Un montant trop élevé peut-il être contesté ?
La loi n’interdit pas un montant élevé, mais un juge peut requalifier un cautionnement manifestement disproportionné par rapport aux revenus du garant. Ce principe de proportionnalité protège les personnes physiques qui s’engageraient au-delà de leurs capacités financières.
Un garant ne peut pas être tenu au-delà du montant inscrit dans l’acte. Si les dettes du locataire dépassent ce plafond, le propriétaire supporte la différence. Ce mécanisme incite le bailleur à fixer un montant réaliste dès le départ.
Colocation et caution solidaire : le piège de la durée d’engagement
En colocation avec bail unique, la question du montant maximum se double d’un problème souvent ignoré : la durée pendant laquelle le garant reste engagé après le départ du colocataire qu’il cautionne.
Un colocataire quitte le logement et donne congé. Son garant pense logiquement que son engagement prend fin. Ce n’est pas toujours le cas. Le garant peut rester tenu jusqu’à six mois après le congé du colocataire, ou jusqu’à l’arrivée d’un remplaçant inscrit au bail, selon le régime applicable.
Pendant cette période, le garant reste exposé au montant maximum prévu dans l’acte. Concrètement, si les autres colocataires cessent de payer après le départ de celui qu’il cautionnait, le propriétaire peut se retourner contre lui dans la limite du plafond contractuel.
Comment limiter ce risque ?
Le garant d’un colocataire a intérêt à vérifier deux éléments dans l’acte avant de signer :
- La clause précisant la fin de son engagement en cas de départ du colocataire cautionné
- Le montant maximum, qui doit être calculé en tenant compte de la quote-part du colocataire et non du loyer total du logement
- La mention éventuelle d’une clause de solidarité entre colocataires, qui peut élargir la responsabilité du garant au-delà de la seule part de « son » locataire
Exiger une limitation claire dans l’acte de cautionnement reste la meilleure protection pour le garant en colocation.

Rédiger un acte de caution solidaire valide : les mentions à ne pas oublier
Un acte de cautionnement mal rédigé expose le bailleur à un refus de prise en charge par le garant.

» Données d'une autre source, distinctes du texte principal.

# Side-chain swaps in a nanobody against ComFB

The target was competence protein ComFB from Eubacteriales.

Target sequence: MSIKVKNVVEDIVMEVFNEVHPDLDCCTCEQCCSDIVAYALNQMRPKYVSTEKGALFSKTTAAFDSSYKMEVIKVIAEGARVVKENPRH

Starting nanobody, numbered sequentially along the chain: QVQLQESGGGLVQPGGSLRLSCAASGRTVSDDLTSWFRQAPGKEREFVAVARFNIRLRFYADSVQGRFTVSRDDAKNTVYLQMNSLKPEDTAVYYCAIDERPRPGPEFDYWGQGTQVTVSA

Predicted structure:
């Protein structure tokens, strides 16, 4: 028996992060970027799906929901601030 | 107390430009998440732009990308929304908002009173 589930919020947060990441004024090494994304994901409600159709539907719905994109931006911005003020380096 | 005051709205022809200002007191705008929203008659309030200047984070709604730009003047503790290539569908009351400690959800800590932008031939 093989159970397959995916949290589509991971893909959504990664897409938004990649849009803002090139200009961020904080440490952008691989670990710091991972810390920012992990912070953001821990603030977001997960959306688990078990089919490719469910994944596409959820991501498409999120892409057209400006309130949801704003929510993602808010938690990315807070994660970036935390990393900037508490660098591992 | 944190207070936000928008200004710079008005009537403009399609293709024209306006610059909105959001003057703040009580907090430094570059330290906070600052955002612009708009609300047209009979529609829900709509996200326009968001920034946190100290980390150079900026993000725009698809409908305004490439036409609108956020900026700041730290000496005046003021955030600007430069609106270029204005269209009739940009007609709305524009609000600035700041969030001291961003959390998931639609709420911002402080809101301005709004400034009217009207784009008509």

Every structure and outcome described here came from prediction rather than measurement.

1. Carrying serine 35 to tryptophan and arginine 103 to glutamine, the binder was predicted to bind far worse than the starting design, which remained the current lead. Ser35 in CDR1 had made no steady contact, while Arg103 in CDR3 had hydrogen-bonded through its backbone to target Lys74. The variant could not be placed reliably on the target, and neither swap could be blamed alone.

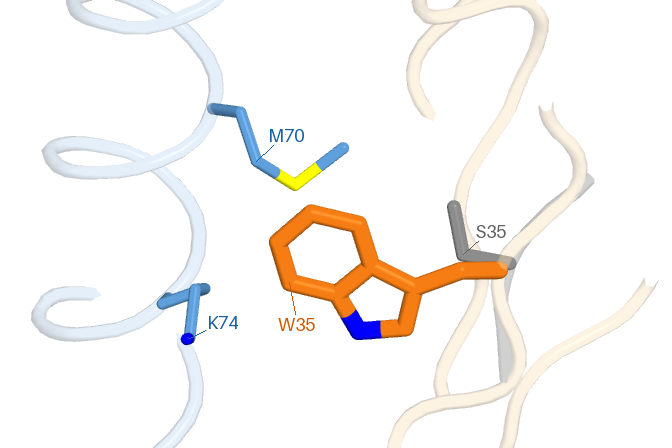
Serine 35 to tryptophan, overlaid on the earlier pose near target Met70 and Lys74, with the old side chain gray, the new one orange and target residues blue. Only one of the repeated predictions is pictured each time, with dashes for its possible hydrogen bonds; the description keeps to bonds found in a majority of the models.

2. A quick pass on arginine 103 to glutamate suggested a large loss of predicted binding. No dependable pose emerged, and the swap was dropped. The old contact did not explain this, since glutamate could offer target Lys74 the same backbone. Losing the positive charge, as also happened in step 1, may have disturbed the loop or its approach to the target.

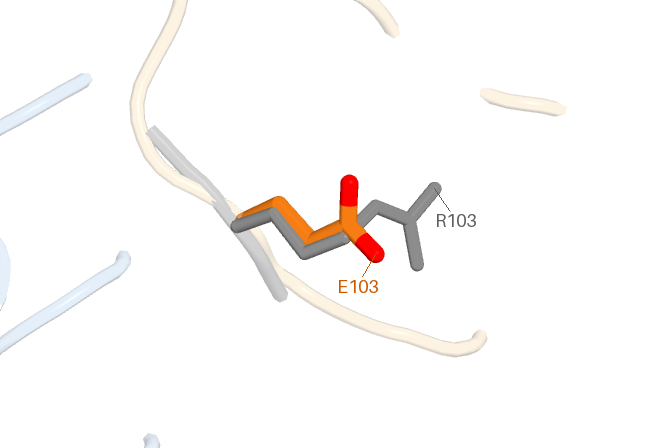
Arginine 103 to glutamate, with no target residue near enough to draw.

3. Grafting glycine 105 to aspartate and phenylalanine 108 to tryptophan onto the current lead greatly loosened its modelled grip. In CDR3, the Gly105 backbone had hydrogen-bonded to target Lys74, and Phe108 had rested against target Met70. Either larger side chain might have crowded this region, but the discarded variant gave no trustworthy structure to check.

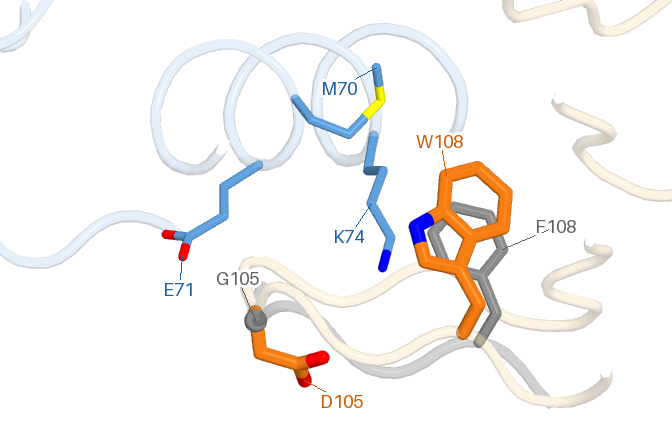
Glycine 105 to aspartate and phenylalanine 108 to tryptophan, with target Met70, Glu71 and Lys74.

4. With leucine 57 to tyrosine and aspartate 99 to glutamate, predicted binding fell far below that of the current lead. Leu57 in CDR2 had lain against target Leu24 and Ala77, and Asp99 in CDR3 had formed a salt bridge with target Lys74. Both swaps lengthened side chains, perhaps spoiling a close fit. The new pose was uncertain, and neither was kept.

Voici ce que le document doit contenir pour être juridiquement opposable.
Le montant maximum de l’engagement doit apparaître en chiffres et en lettres, conformément aux exigences de l’article 2297 du code civil. Cette double mention évite toute ambiguïté en cas de litige.
L’acte doit préciser la nature du cautionnement (solidaire ou simple), l’identité du locataire, l’adresse du logement concerné et la durée de l’engagement. Pour un bail d’habitation, le garant doit aussi recevoir un exemplaire du contrat de location au moment de la signature.

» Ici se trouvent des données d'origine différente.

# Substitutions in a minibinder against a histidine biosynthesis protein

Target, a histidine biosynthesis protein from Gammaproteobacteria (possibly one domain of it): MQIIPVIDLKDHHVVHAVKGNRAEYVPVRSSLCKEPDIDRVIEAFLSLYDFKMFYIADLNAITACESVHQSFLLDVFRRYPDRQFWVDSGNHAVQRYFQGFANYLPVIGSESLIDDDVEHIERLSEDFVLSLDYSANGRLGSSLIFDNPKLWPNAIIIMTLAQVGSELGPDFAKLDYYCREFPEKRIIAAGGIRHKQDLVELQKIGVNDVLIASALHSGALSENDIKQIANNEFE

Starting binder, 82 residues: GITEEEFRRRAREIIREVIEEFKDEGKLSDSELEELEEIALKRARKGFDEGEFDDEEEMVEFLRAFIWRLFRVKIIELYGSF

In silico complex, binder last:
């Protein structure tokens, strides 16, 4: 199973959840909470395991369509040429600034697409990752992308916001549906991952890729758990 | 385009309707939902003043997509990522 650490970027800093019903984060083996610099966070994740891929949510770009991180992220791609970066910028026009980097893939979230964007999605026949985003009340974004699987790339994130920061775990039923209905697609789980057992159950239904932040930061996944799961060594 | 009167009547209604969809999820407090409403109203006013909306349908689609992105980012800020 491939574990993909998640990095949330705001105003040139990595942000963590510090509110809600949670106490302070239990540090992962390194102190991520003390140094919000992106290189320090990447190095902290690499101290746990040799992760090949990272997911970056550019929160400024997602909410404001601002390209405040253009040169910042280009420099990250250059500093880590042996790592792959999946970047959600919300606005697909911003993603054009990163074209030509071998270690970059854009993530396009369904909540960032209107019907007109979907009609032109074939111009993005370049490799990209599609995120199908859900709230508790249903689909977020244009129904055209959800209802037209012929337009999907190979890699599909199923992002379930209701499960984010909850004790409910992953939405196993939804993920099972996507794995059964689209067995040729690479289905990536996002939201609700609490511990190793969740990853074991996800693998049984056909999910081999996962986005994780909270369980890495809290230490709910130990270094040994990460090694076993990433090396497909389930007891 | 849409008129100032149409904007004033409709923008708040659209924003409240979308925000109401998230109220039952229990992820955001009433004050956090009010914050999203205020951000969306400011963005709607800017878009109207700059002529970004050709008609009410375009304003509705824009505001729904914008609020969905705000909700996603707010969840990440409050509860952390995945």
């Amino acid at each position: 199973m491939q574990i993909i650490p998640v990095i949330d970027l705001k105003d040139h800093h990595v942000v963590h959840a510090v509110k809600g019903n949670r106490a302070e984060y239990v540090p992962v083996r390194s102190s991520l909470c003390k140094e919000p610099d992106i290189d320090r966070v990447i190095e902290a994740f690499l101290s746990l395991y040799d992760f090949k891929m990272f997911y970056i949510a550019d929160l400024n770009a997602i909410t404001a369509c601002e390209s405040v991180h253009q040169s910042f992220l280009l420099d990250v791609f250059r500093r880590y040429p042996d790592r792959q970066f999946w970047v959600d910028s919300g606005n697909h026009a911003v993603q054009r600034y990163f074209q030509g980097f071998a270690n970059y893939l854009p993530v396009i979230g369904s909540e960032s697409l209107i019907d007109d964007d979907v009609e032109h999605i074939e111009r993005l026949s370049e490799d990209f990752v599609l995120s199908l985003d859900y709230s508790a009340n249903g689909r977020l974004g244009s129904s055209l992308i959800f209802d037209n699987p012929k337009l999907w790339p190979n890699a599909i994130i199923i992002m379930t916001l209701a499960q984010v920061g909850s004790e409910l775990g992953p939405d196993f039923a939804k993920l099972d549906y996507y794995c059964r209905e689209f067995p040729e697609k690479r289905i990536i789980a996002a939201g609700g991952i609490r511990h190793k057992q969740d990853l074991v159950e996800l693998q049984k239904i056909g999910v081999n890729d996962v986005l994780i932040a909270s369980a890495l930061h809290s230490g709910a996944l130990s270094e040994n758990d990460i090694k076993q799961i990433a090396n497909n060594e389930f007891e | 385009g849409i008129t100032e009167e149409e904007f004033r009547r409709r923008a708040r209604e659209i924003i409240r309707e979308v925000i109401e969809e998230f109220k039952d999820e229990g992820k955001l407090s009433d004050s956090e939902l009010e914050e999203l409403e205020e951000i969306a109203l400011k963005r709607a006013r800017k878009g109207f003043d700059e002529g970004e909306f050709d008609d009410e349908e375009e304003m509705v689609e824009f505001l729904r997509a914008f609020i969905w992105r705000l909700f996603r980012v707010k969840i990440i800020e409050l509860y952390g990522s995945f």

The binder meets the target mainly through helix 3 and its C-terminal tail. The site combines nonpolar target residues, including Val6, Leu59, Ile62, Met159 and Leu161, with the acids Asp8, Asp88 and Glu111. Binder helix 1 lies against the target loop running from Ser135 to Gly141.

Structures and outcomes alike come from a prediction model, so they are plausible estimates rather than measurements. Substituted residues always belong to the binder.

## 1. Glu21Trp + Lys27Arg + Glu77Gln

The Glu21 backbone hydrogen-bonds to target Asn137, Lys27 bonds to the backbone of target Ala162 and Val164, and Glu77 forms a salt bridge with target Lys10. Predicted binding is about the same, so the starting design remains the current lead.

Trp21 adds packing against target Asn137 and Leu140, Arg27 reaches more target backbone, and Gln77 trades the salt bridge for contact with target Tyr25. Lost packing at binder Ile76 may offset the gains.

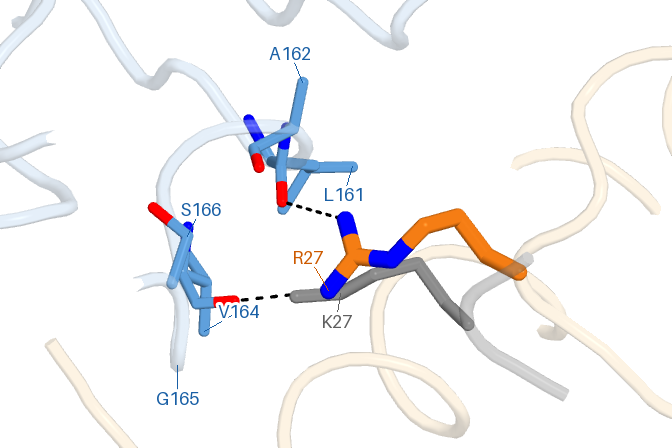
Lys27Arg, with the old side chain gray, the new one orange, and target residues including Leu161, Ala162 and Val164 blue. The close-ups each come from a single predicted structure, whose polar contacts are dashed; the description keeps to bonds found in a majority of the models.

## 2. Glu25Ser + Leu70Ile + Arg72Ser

Caution solidaire ou caution simple : une différence de taille
Avec une caution simple, le bailleur doit d’abord poursuivre le locataire avant de solliciter le garant. Avec une caution solidaire, le propriétaire peut exiger le paiement du garant dès le premier impayé, sans passer par le locataire. Cette différence justifie que le garant solidaire soit particulièrement attentif au montant maximum inscrit dans l’acte.
Le choix entre ces deux formes de cautionnement influence directement le niveau de risque financier pour le garant. La majorité des bailleurs préfèrent la caution solidaire, plus protectrice pour eux.
Avant de signer, le garant a le droit de demander une modification du montant maximum proposé. Rien n’oblige à accepter le chiffre initial du propriétaire. Un acte de cautionnement se négocie, même si la pratique courante laisse peu de place à la discussion dans les marchés locatifs tendus.